Sayın Talip Atalay 18 Mayıs 2017 tarihli yazısında Sayın Yeltekin’in Kıdemli Öğütmen mevkiine vekaleten atanmasının yasal olmadığını iddia etmesine rağmen görevde olduğu yedi (7) yıl boyunca söz konusu vekaleten atamayı sona erdirmek, iptal ettirmek veya söz konusu boş kadroyu doldurmak için münhal açma gibi hiçbir girişimi veya çabası da olmamıştır.

 

Sayın Mehmet Emin Yeltekin’e, 29/1993 sayılı Din İşleri Dairesi (Kuruluş, Görev ve Çalışma Esasları) Yasası’nın 88’inci ve 89’uncu maddeleri tahtında vekalet aylığı verilmesi gerekmektedir. Bu hususu teyit eden ve ivedi olarak işleme konulması gereken bir de Vakıflar Örgütü ve Din İşleri Dairesi Yönetim Kurulu kararı bulunmaktadır. Söz konusu Yönetim Kurulu Kararı iptal edilmediği sürece bağlayıcıdır. Bu nedenle Sayın Yeltekin’e hak ettiği aylıkların hesaplanarak Kıdemli Öğütmen aylığı verilmesi ve/veya ödenmesi gerekir.

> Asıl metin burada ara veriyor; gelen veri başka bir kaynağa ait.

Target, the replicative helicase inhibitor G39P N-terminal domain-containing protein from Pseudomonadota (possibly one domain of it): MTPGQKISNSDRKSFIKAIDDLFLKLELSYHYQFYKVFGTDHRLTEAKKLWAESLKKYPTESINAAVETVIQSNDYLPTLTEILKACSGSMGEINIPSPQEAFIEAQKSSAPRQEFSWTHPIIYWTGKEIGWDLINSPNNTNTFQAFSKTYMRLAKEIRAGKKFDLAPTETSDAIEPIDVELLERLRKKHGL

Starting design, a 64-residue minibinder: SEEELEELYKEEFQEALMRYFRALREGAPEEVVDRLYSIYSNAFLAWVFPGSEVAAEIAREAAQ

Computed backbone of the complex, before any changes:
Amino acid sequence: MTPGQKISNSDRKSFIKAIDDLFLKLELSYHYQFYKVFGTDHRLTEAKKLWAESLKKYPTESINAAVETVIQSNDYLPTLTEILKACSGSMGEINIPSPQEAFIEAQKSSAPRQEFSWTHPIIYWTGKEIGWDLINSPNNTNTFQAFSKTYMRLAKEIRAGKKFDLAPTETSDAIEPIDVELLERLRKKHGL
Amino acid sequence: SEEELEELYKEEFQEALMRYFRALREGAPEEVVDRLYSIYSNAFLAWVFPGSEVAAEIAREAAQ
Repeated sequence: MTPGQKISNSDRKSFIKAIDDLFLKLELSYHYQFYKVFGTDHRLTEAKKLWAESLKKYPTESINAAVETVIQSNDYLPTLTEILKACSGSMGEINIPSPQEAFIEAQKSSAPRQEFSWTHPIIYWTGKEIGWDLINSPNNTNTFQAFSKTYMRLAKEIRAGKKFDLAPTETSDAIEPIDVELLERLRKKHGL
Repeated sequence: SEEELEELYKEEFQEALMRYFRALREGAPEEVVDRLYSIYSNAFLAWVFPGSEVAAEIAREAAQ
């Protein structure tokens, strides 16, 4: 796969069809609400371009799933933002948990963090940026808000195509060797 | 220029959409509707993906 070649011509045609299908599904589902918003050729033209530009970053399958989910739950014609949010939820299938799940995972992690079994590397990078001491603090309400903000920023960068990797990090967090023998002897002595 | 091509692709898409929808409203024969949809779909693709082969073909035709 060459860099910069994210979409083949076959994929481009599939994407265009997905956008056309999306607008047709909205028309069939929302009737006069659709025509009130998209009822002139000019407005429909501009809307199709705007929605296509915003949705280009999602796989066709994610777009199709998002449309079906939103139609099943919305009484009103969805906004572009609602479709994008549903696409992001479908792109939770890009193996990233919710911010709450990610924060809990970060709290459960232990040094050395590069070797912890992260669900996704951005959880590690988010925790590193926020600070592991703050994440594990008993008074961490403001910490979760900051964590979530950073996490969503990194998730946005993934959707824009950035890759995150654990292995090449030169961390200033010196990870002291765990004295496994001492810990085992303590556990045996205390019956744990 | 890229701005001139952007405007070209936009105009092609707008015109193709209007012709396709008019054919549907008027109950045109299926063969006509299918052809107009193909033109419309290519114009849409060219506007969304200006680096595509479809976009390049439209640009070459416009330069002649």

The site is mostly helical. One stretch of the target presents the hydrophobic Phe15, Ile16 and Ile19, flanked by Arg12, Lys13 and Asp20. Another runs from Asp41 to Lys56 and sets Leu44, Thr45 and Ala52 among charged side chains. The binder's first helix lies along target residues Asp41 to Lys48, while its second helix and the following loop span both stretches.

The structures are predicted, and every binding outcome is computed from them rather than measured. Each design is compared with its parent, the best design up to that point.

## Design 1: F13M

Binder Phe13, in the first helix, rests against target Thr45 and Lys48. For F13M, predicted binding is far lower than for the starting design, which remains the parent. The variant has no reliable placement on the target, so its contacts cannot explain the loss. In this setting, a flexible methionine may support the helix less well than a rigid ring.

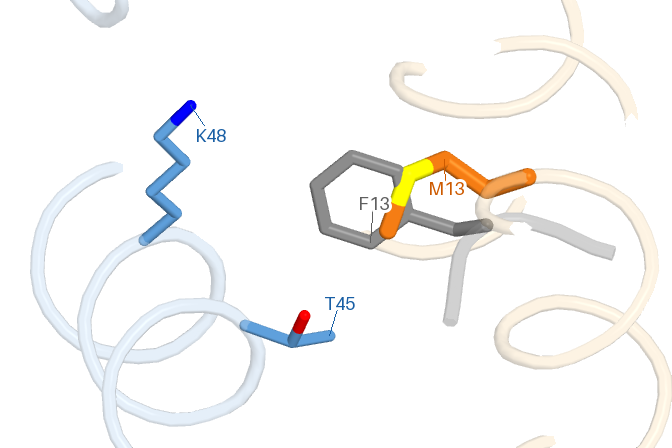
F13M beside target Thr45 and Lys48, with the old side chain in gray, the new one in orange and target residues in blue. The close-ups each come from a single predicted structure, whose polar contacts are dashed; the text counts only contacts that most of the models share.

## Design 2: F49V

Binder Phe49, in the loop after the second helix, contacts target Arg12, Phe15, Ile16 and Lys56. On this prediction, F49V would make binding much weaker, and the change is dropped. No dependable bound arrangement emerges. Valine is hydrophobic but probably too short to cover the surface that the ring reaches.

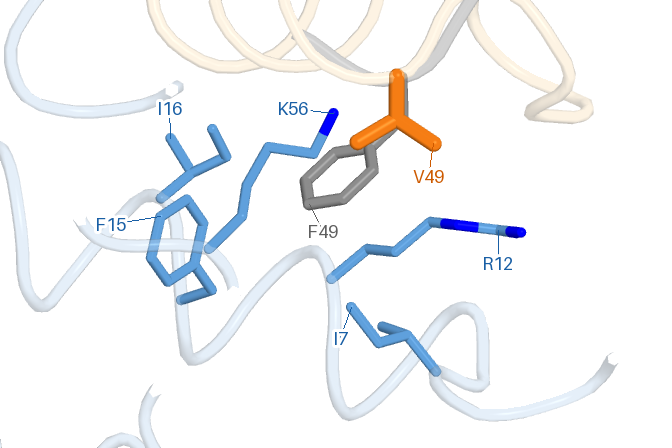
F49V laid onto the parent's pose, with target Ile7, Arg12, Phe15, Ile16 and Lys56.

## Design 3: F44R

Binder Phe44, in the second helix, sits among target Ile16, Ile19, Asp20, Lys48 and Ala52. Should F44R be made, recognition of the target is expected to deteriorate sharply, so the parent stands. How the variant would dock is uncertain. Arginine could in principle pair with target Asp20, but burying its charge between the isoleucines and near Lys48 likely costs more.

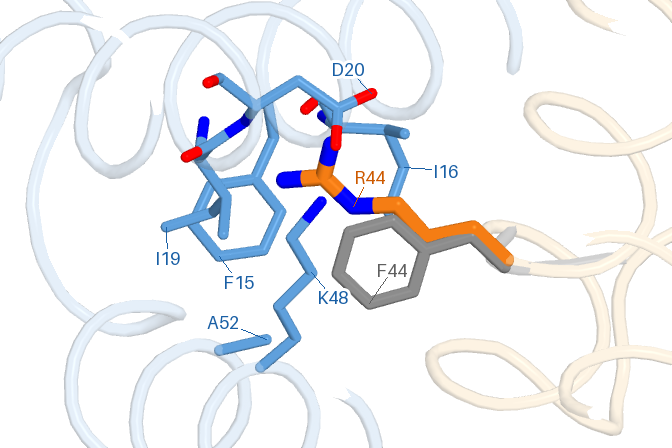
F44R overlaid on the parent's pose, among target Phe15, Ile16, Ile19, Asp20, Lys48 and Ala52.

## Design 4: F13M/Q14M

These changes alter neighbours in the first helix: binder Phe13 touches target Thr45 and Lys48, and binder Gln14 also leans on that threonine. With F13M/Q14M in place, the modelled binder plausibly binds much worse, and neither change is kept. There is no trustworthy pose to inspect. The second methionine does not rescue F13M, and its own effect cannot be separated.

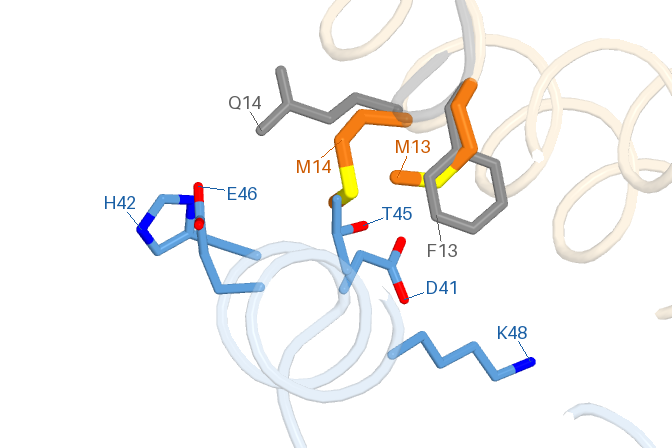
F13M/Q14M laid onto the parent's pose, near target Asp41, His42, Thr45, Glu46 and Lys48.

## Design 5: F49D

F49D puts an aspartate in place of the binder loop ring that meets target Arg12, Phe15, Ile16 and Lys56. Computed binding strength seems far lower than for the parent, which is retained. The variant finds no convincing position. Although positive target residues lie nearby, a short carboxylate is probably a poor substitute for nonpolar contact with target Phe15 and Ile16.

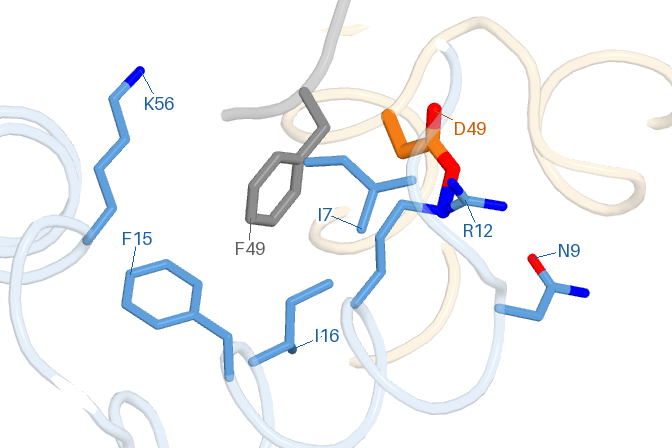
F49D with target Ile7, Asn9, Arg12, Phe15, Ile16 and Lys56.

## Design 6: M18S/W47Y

Din İşleri Dairesi tarafından yıllarca ihmal edilen bu eylemin en erken bir zamanda yerine getirilip ödenmesi ve/veya Sayın Yeltekin’e ödemelerin yapılabilmesi için ödenek ayrılması yönünde gerekli olan düzenlemenin ivedi olarak yapılması ve Sayın Yeltekin’in mağduriyetinin ortadan kaldırılması gerekmektedir."